Autor: Michael Roberts – The next recession blog – 9/09/2023
O que a economia dominante entende por globalização é a expansão acelerada do comércio e dos fluxos de capital (mas não do trabalho) livremente através das fronteiras.
A globalização, assim definida como a expansão do comércio e dos fluxos de capitais a nível mundial, ocorreu em ondas, ou seja, períodos de rápida expansão do comércio e do capital a nível mundial e, em seguida, períodos em que o comércio e os fluxos de capitais diminuíram e os países reverteram para barreiras comerciais e de capital. Penso que podemos distinguir três ondas de globalização, por volta de 1850-80; por volta de 1944-70; e o maior de meados da década de 1980 até o final do século XX.

Existe uma ligação entre estas ondas de globalização e os movimentos na rentabilidade do capital, tal como sugere a figura em sequência.

As ondas de globalização seguem-se a períodos de depressão e de declínio da rentabilidade do capital nas principais economias. A globalização é também acompanhada pelo declínio relativo da hegemonia da principal economia capitalista: o Reino Unido no final do século XIX; os EUA no final do século XX. Eventualmente, uma onda de globalização dá lugar a um período de blocos econômicos multipolares e de rivalidade, muitas vezes culminando em guerra. Este cenário aplica-se à próxima década em diante.
O que impulsiona essas ondas? Argumento que elas podem estar ligadas a uma mudança na rentabilidade do capital. Em cada um dos períodos anteriores a estas ondas, a rentabilidade do capital nas principais economias caiu significativamente. A fim de contrabalançar esta queda nas taxas de lucro nacionais, as principais economias capitalistas procuraram expandir o comércio externo e as exportações de capital, a fim de obter lucro extra das economias menos desenvolvidas tecnologicamente e com mão-de-obra mais barata, daquilo que hoje chamamos, em abreviatura, de “Global Sul’.
Marx incluiu o comércio exterior como um dos fatores contrários à sua lei da tendência de queda da taxa de lucro na produção capitalista.
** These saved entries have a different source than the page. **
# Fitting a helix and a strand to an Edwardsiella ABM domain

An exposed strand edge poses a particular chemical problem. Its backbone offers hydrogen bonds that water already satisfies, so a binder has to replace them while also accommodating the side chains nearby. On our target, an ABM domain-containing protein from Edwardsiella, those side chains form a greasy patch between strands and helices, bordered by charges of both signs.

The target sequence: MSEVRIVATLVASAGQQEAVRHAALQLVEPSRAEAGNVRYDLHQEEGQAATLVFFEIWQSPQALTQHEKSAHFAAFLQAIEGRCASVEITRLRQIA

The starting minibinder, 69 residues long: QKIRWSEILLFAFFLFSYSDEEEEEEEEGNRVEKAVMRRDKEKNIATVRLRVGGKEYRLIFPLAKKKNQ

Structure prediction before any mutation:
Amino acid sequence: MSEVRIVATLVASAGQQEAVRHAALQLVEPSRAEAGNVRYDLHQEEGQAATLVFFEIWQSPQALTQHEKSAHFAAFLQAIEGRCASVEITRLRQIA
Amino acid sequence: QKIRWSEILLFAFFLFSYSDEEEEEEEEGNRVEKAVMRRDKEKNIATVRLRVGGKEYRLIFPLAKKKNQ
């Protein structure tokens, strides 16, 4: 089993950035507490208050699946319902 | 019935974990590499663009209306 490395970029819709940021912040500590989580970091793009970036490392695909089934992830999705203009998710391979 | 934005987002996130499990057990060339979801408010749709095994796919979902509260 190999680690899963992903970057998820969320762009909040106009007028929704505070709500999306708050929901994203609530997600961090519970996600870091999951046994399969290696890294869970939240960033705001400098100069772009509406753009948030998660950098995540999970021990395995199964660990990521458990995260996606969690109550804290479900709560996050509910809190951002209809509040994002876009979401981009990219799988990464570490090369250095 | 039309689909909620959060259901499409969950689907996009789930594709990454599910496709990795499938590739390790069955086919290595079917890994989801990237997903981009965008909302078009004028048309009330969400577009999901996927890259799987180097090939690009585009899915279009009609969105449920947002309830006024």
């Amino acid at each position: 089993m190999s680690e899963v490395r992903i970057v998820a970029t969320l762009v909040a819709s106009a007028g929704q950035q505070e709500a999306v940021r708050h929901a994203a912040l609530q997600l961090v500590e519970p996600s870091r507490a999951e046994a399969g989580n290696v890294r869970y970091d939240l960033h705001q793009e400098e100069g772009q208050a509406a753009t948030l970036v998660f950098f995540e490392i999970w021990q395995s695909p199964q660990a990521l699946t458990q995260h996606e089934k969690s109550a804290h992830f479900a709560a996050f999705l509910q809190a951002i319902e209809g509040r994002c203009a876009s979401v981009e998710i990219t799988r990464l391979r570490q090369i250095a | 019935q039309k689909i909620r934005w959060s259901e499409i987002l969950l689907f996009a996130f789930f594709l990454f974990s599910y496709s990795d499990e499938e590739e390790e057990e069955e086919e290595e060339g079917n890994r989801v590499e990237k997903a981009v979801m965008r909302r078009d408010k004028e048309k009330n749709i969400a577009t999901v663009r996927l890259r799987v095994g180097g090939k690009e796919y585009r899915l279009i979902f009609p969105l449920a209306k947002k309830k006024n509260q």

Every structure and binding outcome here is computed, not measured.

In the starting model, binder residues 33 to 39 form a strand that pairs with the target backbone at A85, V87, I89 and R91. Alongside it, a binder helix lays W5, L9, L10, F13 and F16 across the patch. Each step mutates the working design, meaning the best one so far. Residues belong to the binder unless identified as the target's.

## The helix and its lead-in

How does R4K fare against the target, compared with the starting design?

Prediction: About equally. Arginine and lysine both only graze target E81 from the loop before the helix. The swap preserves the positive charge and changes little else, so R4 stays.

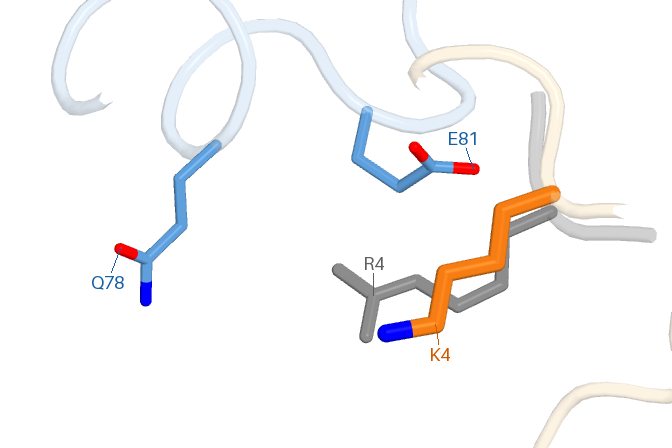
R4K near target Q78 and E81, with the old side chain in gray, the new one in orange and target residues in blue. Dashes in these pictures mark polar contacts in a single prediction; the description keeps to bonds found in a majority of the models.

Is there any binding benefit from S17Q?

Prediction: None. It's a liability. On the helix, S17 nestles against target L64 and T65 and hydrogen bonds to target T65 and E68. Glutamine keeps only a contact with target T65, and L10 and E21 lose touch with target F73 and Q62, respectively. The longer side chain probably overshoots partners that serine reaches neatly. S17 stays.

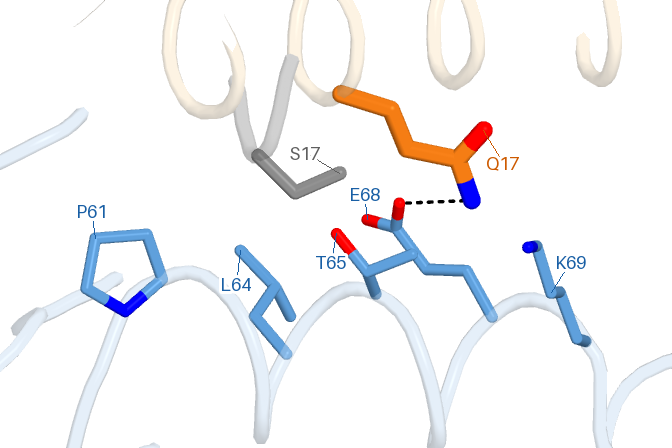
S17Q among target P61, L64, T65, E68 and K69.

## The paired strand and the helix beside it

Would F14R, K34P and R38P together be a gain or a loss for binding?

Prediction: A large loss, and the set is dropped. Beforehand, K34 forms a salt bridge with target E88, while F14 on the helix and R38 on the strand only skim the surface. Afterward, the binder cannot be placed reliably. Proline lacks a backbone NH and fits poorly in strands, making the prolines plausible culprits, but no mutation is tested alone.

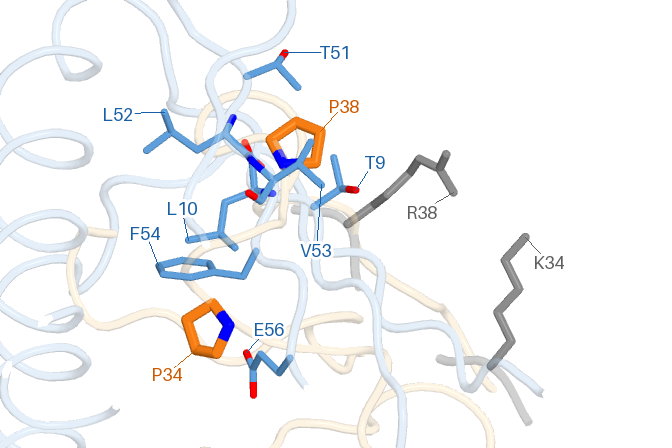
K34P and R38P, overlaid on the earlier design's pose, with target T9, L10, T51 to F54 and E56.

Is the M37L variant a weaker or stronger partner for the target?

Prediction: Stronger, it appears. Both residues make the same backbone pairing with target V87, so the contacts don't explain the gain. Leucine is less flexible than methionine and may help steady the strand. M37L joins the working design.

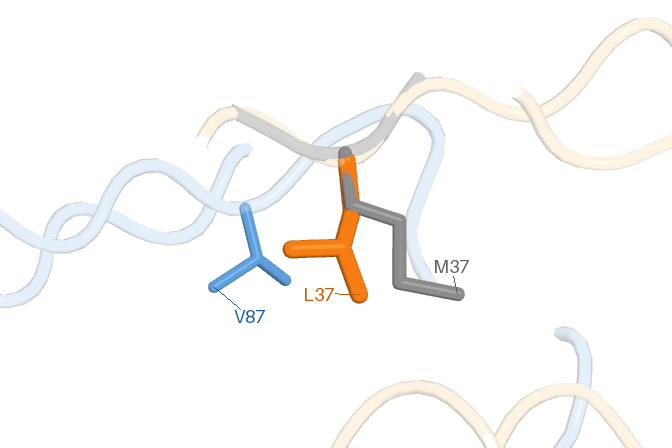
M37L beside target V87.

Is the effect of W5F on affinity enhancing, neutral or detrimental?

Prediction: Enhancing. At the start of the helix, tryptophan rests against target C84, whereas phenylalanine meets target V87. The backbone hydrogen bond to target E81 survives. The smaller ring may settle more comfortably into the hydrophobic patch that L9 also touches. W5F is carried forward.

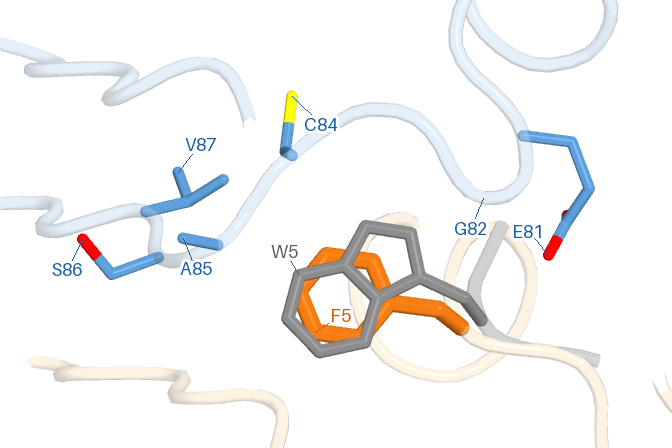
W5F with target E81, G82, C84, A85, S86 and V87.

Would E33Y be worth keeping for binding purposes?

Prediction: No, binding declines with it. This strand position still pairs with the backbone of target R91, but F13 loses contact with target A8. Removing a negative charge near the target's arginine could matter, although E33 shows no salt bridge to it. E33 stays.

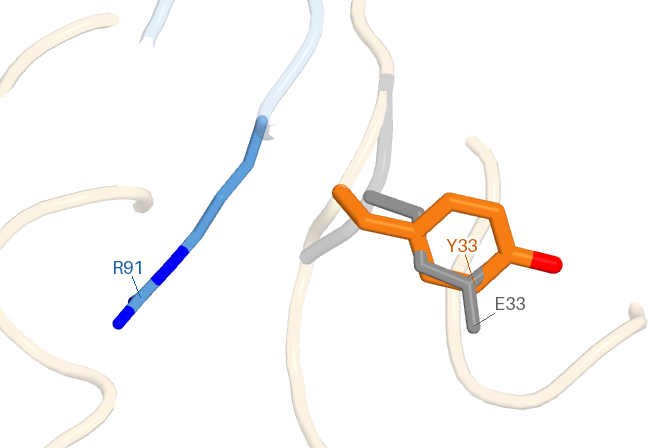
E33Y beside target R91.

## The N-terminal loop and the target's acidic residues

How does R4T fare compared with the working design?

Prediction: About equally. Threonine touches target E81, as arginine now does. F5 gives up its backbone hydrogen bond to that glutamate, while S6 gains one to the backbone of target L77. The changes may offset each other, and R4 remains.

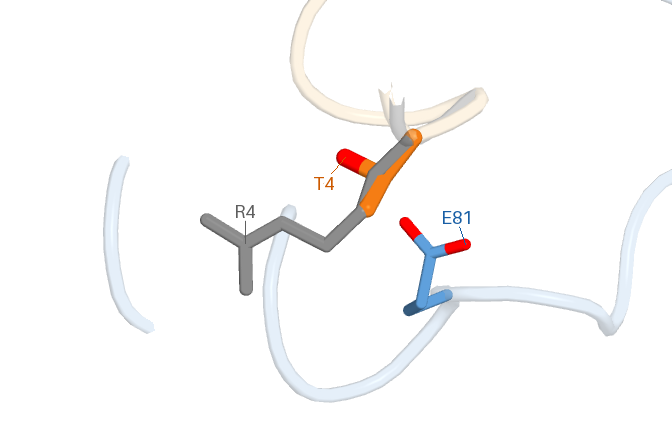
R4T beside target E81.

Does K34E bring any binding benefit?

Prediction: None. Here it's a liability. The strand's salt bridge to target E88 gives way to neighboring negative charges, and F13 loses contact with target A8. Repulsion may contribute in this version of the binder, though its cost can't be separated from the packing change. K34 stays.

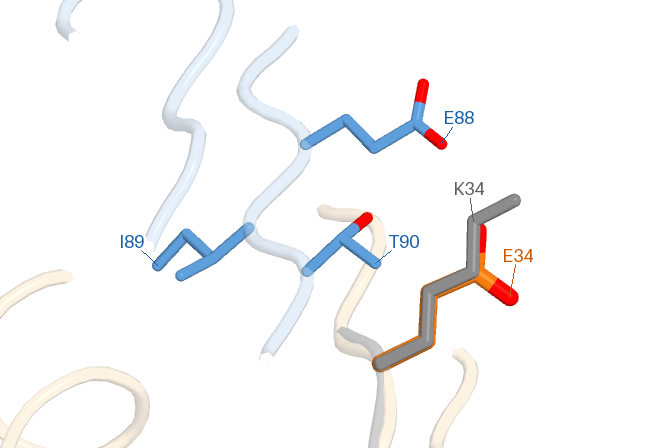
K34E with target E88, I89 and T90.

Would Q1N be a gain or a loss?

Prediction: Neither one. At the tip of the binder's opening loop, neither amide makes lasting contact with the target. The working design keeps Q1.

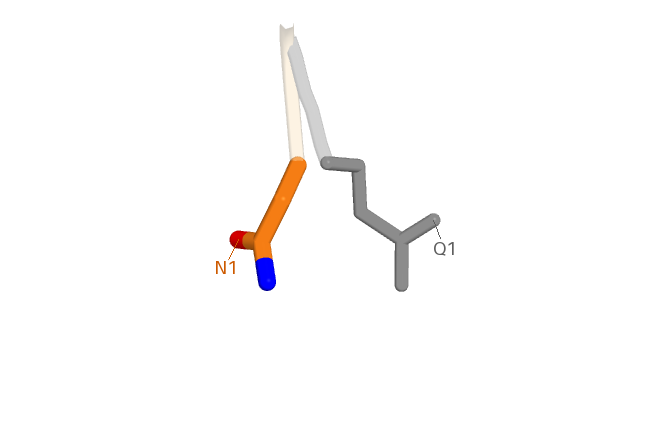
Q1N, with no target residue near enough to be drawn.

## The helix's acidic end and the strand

E como Henryk Grossman mostrou com precisão, a queda na rentabilidade durante a depressão do final do século XIX foi uma das razões pelas quais as principais economias capitalistas iniciaram uma expansão significativa das exportações de capital. Isto impulsionou a taxa de lucro, mas apenas durante algum tempo porque a lei de Marx acabaria por anular os fatores neutralizadores. Assim, nas décadas que antecederam a Primeira Guerra Mundial, a rivalidade interimperialista intensificou-se.
Esta é também a situação no final do século XX. A onda de globalização de meados da década de 1980 foi uma resposta à grande queda na rentabilidade do capital nas principais economias entre o final da década de 1960 e o início da década de 1980. A globalização (entre outros fatores) impulsionou a rentabilidade ao longo das décadas de 1980 e 1990. Mas (especialmente depois da Grande Recessão de 2008-9), a onda de globalização acabou por desaparecer à medida que a rentabilidade caiu. Agora entramos num período de barreiras comerciais, protecionismo e rivalidade perigosa entre as principais potências econômicas, especialmente os EUA e a China.

Aumentou, assim, o declínio da economia hegemônica dos EUA em relação às economias emergentes da China, da Índia e da Ásia Oriental. E este declínio relativo foi abordado num artigo de Maria Ivanova, em que ela destacou que os EUA têm um déficit comercial significativo e duradouro com o resto do mundo. Ora, essa potência só é capaz de pagar por ele devido ao seu monopólio na emissão do dólar, que é a principal moeda de transação e de reserva do mundo. No entanto, a hegemonia do dólar está se enfraquecendo gradualmente, pois agora há tentativas por parte de outras potências econômicas, como o grupo BRICS (cada vez maior em tamanho), para reduzir a sua dependência do dólar e substituí-lo por alternativas.
Pode ocorrer uma nova onda de globalização? É possível que o capitalismo mundial não permaneça neste estado de depressão. Se outra crise destruir valor suficiente nos meios de produção e no capital fictício, a rentabilidade dos capitais que sobreviverem poderá aumentar novamente para iniciar uma nova onda ascendente no investimento e no crescimento.
Isto pressupõe, claro, que a luta de classes não conduz ao triunfo das forças laborais sobre o capital em qualquer grande economia imperialista.
Uma nova onda de globalização é, portanto, possível. Há ainda mais seres humanos no mundo a serem explorados e há sempre novas inovações tecnológicas que podem proporcionar um novo ciclo de expansão do valor e da mais-valia. Existem ainda enormes reservas de mão-de-obra, ainda por explorar, especialmente em África. A população de África deverá mais do que quadruplicar em apenas 90 anos, enquanto a Ásia continuará a crescer, mas atingirá o seu pico daqui a 50 anos e depois começará a diminuir.